History
- Name: Empire Addison (1942–45); Philosopher (1945–59); Aiolos (1959–63);
- Owner: Ministry of War Transport (1941–45); Charente Steamship Co Ltd (1945–59); Concordia Shipping Corporation (1959–63);
- Operator: T & J Harrison (1942–59); Concordia Shipping Corporation (1959–63);
- Port of registry: Greenock (1942–59); Liberia (1959–63);
- Builder: Lithgows Ltd, Port Glasgow
- Launched: 31 December 1941
- Completed: March 1942
- Identification: UK Official Number 168290 (1942–59); Code letters BDPF (1942–59); ;
- Fate: Scrapped in Hong Kong, 1963

General characteristics
- Tonnage: 7,010 GRT
- Length: 431 ft (131.37 m)
- Beam: 56 ft 2 in (17.12 m)
- Depth: 34 ft 2 in (10.41 m)
- Propulsion: 1 x triple expansion steam engine of 519 hp (387 kW)
- Speed: 10 knots (19 km/h)

= SS Empire Addison =

World War II merchant ship of the United Kingdom

SS Empire Addison was a 7,010 ton steamship which was built in 1941 for the Ministry of War Transport (MoWT), she was sold in 1945 becoming Philosopher, and sold to Liberia in 1959 and renamed Aiolos serving until scrapped in 1963.

==History==
Empire Addison was built by Lithgows, Port Glasgow and launched in on 31 December 1941, she was completed in March 1942.

===War service===
Empire Addison was a member of a number of convoys.
- KMS 57
Convoy KMS 57, sailed from Liverpool on 12 July 1944 bound for Gibraltar, where it arrived on 25 July 1944. Empire Addison was carrying general cargo, destined for the Persian Gulf.

- KMS83
Convoy KMS 83, sailed from Liverpool on 6 February 1945 to Gibraltar, where it arrived on 10 February 1945. Empire Addison was carrying general cargo, destined for Port Said, Bombay and Karachi.

===Postwar service===
In 1945, Empire Addison was sold to the Charente Steamship Co Ltd, and renamed Philosopher.
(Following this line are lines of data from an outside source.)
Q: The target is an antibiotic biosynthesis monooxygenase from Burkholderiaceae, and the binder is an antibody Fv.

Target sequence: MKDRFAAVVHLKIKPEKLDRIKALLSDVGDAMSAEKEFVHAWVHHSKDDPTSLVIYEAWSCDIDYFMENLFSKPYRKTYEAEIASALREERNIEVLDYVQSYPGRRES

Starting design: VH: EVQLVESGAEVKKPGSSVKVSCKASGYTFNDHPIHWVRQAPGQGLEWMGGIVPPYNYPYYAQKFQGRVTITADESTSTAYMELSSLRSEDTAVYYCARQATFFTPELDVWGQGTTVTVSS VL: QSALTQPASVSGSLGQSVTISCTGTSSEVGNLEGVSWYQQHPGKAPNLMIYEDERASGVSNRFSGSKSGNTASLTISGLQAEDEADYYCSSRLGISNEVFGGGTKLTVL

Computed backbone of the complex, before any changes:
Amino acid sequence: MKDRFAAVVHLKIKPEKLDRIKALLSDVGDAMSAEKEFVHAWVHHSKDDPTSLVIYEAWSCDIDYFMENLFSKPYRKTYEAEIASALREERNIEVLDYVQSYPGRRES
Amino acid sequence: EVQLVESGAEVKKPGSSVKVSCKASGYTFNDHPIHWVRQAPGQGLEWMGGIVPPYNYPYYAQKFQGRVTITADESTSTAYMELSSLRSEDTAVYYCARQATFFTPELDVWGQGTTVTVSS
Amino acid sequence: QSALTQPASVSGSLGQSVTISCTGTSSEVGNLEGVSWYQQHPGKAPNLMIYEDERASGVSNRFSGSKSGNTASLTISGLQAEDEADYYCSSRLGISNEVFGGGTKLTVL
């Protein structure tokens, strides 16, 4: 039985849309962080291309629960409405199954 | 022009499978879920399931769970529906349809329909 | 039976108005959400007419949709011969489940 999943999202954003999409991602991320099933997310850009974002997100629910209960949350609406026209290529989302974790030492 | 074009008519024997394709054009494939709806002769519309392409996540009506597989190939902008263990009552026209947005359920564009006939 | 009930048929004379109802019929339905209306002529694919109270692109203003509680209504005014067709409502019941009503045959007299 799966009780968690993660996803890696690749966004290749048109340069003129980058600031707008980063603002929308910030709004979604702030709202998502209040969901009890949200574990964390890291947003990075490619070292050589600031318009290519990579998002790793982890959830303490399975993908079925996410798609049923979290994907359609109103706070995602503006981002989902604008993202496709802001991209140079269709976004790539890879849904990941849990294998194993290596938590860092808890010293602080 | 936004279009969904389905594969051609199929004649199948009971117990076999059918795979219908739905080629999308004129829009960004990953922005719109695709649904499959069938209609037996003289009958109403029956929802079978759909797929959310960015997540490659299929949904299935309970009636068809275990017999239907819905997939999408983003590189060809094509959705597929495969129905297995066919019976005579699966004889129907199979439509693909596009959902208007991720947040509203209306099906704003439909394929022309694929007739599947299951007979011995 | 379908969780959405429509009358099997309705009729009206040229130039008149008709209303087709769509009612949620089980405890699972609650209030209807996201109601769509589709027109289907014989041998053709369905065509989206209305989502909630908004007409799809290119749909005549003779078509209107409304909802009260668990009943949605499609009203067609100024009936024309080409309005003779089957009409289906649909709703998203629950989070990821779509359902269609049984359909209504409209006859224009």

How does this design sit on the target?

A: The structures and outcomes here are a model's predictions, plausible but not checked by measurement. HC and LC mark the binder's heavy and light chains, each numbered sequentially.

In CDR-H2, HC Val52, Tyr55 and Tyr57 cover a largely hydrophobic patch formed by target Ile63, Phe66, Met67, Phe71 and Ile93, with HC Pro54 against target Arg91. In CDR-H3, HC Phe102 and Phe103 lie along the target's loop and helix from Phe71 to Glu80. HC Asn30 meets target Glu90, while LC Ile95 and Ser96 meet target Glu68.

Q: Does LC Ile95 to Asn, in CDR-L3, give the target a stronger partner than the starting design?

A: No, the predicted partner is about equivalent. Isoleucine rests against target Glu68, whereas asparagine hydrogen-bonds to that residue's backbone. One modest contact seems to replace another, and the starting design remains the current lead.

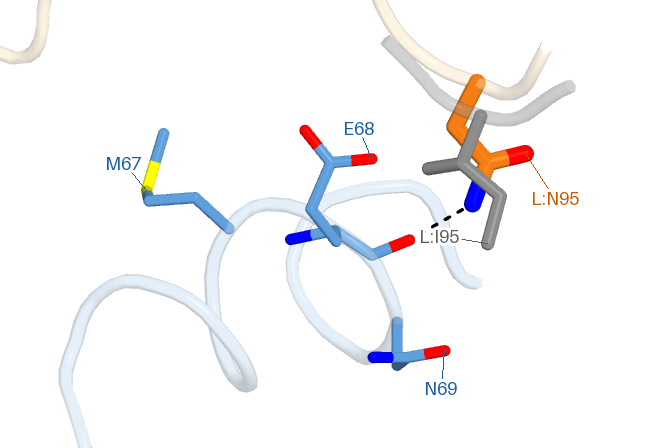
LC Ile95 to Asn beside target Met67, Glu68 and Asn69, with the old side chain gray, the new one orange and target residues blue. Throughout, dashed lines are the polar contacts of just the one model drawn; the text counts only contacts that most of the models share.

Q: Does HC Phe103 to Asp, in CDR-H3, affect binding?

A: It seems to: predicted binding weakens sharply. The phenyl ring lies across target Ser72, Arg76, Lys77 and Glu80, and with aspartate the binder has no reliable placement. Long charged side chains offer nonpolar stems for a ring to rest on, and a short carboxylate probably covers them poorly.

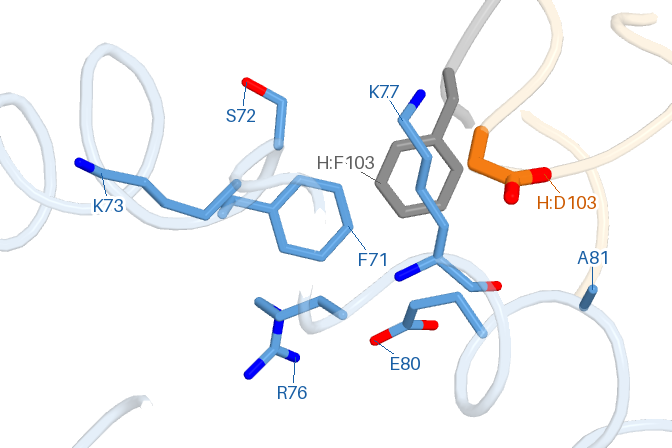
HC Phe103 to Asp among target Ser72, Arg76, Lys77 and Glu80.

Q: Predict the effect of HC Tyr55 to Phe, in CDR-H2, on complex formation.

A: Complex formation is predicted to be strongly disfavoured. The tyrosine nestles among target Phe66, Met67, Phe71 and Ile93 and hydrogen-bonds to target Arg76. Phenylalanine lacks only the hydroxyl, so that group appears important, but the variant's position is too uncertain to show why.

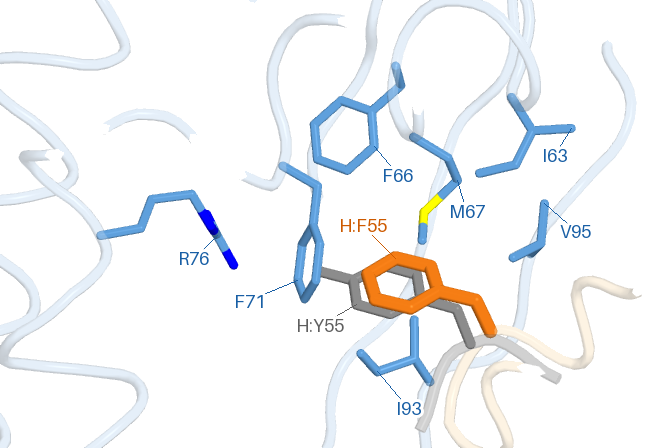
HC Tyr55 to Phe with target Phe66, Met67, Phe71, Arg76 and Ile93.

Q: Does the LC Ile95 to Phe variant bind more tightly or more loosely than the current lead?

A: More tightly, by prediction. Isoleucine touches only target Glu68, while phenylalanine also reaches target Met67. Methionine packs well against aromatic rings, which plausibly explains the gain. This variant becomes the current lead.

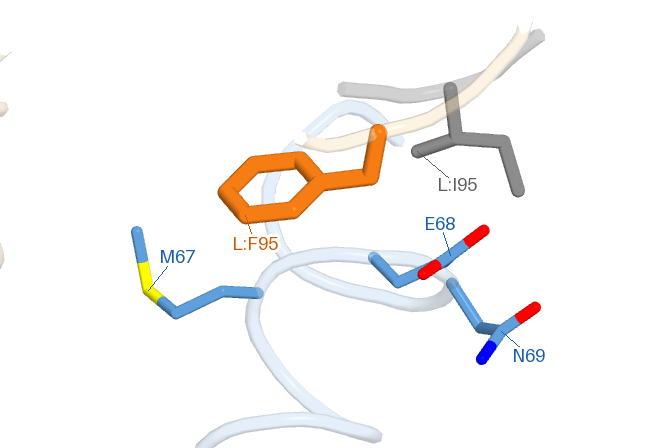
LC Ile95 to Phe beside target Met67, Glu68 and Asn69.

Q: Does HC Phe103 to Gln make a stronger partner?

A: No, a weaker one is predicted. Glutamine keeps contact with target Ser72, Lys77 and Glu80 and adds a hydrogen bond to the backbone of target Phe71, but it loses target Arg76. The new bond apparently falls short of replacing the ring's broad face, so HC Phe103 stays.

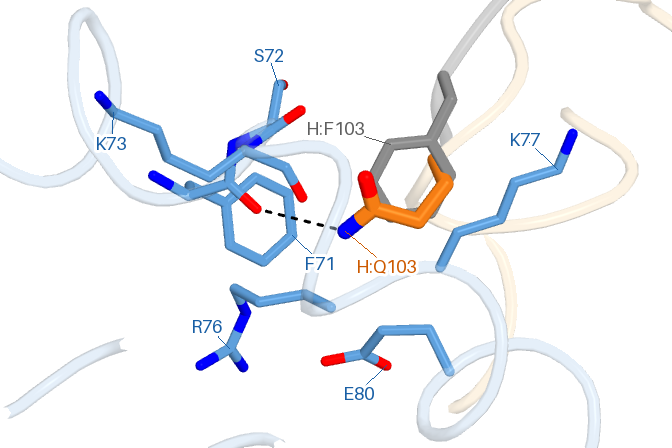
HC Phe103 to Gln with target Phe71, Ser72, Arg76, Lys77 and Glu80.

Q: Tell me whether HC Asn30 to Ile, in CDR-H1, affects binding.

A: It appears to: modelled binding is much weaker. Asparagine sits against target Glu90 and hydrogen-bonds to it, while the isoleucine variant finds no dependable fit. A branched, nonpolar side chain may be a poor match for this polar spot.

In 1959, she was sold to the Concordia Shipping Corporation, Liberia, and renamed Aiolos. She was scrapped in Hong Kong in 1963.

==Official number and code letters==
Official Numbers were a forerunner to IMO Numbers.

Empire Addison had the UK Official Number 168290 and used the Code Letters BDPF.